INFORMATION GIVEN START
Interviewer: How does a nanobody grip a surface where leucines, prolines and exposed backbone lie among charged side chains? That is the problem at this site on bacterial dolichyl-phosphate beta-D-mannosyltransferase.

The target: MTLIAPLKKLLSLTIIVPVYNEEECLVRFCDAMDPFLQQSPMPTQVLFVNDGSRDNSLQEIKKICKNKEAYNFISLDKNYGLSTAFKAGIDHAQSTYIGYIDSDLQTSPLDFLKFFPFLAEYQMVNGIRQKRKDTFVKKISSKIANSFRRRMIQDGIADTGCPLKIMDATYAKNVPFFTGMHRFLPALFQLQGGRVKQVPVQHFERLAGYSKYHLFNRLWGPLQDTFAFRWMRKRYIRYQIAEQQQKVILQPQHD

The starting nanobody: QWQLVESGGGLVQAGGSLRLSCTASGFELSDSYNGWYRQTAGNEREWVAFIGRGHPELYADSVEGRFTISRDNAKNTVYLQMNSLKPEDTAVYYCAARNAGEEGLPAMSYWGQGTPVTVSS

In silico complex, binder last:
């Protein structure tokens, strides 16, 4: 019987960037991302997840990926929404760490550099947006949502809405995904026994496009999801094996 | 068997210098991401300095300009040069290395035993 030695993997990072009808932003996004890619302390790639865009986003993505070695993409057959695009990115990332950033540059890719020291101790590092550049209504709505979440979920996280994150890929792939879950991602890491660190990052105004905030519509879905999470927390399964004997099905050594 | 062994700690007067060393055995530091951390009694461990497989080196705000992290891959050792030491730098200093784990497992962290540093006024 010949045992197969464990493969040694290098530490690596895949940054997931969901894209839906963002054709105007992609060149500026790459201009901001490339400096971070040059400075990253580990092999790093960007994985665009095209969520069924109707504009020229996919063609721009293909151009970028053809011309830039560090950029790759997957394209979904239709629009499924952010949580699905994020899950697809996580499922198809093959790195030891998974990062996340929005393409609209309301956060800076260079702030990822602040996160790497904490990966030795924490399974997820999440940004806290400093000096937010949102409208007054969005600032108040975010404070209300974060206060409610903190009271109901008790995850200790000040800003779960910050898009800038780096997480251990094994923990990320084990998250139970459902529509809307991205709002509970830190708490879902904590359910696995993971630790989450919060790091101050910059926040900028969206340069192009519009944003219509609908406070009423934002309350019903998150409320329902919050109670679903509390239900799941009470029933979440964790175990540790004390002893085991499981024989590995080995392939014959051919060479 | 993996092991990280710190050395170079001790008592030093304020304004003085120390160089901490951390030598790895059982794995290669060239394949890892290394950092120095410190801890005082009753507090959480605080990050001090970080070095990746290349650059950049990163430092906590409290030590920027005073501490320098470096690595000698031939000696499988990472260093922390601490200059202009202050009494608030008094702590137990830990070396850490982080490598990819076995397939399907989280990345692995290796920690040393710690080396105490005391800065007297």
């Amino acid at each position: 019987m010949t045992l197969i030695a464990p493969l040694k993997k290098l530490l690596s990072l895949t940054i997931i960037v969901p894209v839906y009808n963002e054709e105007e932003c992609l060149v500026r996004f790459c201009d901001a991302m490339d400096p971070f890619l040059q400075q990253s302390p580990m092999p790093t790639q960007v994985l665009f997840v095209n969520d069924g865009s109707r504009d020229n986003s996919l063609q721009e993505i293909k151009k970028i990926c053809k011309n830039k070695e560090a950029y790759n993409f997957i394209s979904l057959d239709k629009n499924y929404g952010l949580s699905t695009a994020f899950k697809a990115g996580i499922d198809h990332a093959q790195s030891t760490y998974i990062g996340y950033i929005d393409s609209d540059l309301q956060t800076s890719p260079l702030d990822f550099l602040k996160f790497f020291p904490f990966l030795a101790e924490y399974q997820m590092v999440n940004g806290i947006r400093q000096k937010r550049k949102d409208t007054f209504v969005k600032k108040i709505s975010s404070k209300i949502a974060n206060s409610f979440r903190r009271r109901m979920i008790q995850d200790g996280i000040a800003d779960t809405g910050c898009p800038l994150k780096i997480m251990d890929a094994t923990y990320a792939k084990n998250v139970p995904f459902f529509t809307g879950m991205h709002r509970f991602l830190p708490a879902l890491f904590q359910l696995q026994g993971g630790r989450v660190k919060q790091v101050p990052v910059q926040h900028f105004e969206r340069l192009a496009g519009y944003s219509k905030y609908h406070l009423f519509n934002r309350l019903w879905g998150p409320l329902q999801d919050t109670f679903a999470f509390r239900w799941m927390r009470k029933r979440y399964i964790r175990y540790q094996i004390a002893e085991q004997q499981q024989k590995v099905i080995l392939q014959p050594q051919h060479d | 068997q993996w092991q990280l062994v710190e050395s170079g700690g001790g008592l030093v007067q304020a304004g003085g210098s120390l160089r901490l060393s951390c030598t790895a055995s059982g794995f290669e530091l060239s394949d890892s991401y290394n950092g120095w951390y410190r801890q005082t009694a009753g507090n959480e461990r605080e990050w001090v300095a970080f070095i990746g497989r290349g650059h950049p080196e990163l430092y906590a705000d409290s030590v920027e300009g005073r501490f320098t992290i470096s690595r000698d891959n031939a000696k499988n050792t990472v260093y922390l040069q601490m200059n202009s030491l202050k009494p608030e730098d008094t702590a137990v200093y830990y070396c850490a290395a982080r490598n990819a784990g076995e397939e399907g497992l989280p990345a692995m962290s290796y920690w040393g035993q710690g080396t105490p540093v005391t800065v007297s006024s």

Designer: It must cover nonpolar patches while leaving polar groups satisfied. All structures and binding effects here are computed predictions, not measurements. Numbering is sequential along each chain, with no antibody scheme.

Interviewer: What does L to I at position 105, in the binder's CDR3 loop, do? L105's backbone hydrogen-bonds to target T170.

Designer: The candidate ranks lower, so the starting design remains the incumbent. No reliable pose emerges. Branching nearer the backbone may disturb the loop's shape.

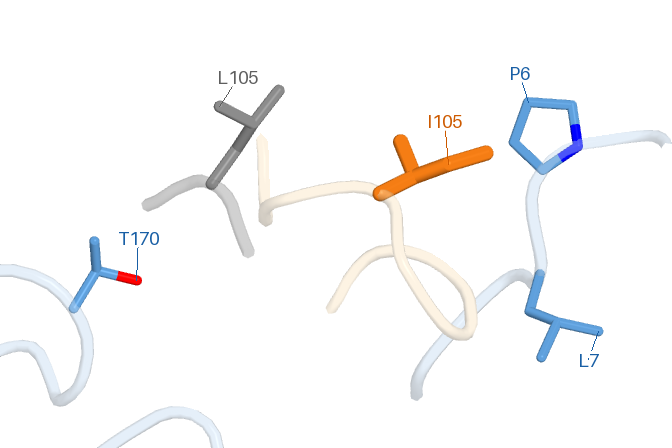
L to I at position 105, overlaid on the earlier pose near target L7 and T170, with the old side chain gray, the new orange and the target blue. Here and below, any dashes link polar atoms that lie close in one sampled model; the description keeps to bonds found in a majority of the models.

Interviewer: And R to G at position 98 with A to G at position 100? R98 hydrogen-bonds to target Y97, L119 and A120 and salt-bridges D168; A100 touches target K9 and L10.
INFORMATION GIVEN END
# GOAL OF THE EXERCISE
Scan the entries above and return each line that holds "backbone".

# EXERCISE OUTPUT
Interviewer: How does a nanobody grip a surface where leucines, prolines and exposed backbone lie among charged side chains? That is the problem at this site on bacterial dolichyl-phosphate beta-D-mannosyltransferase.
Interviewer: What does L to I at position 105, in the binder's CDR3 loop, do? L105's backbone hydrogen-bonds to target T170.
Designer: The candidate ranks lower, so the starting design remains the incumbent. No reliable pose emerges. Branching nearer the backbone may disturb the loop's shape.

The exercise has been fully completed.